The not-so-cynic in me believes that, as a service operator, having thousands of machines out there with a server-generated token being the thing stored on them rather than a username/password pair that's create by the human. It's so much less of a risk. Clients that store passwords locally mean that user generated password content leaks, and that's much more likely to be the same password they use elsewhere.
I'm not defending the use of OAUTH as the mechanism, it's quite clunky - but to say there's no benefits to bearer tokens instead of basic auth or 'user:pass' pairs - that misses a bunch of very legitimate operational concerns.
Yes, that's what got my attention about OAUTH in the first place.

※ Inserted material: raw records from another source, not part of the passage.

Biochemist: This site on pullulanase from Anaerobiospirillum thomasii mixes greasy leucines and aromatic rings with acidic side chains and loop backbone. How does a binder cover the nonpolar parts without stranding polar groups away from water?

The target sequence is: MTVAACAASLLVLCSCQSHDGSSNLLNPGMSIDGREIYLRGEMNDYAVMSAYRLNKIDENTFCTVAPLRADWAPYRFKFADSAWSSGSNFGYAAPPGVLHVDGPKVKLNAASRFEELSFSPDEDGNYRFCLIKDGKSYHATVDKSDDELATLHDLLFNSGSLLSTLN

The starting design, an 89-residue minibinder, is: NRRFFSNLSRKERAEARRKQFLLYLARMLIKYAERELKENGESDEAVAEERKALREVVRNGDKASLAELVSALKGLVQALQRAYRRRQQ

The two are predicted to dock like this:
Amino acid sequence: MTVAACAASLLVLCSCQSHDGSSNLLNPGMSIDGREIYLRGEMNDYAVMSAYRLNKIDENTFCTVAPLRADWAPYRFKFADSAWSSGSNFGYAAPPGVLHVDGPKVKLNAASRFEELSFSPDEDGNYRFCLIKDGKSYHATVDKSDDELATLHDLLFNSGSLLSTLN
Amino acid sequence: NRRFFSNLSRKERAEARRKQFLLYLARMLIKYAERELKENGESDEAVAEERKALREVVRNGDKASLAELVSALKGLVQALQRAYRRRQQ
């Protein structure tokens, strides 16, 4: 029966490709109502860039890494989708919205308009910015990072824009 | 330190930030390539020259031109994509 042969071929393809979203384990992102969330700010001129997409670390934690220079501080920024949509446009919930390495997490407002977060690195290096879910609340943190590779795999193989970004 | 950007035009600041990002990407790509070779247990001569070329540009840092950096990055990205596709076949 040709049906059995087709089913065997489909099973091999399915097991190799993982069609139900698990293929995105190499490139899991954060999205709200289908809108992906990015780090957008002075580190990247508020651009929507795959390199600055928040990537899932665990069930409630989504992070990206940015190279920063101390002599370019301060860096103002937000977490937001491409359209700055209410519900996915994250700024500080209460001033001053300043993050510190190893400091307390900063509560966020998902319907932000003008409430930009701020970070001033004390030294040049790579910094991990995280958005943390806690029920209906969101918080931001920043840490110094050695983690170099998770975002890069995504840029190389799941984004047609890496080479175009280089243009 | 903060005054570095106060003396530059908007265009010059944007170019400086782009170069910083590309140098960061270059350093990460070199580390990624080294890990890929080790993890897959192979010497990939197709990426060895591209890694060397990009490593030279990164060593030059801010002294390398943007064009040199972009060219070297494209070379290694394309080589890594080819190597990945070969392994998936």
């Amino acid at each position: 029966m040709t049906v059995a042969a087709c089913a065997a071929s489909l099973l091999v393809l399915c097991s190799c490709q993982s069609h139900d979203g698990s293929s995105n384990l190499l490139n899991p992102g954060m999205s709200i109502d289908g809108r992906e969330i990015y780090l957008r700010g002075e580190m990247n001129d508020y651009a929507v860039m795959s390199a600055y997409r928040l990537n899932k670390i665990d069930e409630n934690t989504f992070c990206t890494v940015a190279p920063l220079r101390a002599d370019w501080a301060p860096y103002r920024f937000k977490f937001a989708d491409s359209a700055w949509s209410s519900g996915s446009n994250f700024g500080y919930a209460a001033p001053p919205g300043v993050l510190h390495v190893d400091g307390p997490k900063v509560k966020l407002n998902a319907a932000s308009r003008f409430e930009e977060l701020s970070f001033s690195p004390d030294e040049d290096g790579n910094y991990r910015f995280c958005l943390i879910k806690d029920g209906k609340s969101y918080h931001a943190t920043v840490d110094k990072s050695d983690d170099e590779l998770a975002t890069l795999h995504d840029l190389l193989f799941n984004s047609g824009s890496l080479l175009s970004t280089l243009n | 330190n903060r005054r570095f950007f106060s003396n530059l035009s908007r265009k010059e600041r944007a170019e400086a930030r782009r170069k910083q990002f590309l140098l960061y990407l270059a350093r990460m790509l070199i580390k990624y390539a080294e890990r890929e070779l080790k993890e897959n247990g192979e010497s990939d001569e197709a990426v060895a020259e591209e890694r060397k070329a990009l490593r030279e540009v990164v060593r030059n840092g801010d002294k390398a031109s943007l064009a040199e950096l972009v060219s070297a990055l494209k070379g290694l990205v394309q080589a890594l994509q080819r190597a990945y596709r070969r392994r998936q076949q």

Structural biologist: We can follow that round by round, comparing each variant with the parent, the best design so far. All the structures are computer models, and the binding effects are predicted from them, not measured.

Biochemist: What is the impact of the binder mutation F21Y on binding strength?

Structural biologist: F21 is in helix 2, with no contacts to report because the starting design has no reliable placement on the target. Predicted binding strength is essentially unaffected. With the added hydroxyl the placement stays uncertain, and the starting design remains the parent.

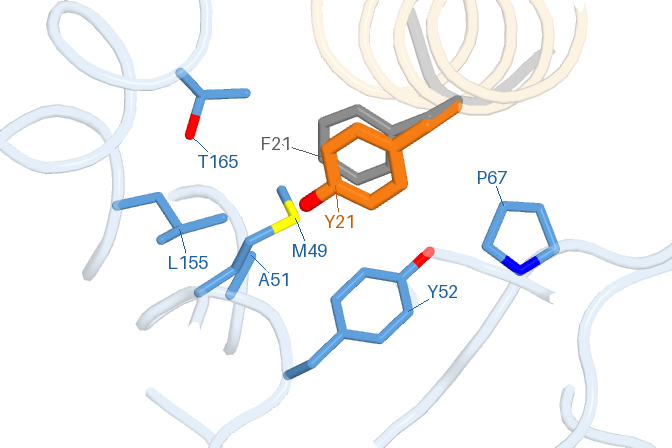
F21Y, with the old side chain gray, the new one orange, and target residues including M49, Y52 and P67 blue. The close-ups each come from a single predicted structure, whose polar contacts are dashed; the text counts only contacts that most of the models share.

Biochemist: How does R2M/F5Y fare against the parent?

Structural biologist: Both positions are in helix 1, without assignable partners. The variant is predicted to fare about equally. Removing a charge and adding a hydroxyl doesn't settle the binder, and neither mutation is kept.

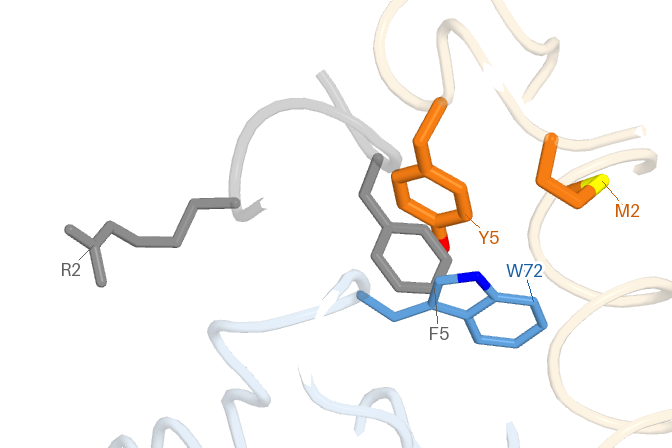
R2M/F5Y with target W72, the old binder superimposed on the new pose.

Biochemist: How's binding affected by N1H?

I had written an app which wanted to be able to post to people's
Facebook or Twitter feeds and I really hated having to store their
passwords in the clear. I'm pretty sure I just implemented it with
a webview which is the most obvious way to do it which is what got
me to thinking "wait a minute, I totally own everything this thing
does". When it was just for things like FB and Twitter
authorization to do things on their behalf, that was one thing but
it's now being used for single sign on all over the place. I don't
know if SSO was an original design goal as they always used the
valet key analogy for its purpose but I doubt that is the most
common use case these days. While a compromised Twitter password
may not be a big deal (I mean, Twitter itself is compromised these
days), things like your gmail password may be of great value for,
say, password recovery.
So the long and short of it is that the problem has only gotten much worse from when I originally brought it up.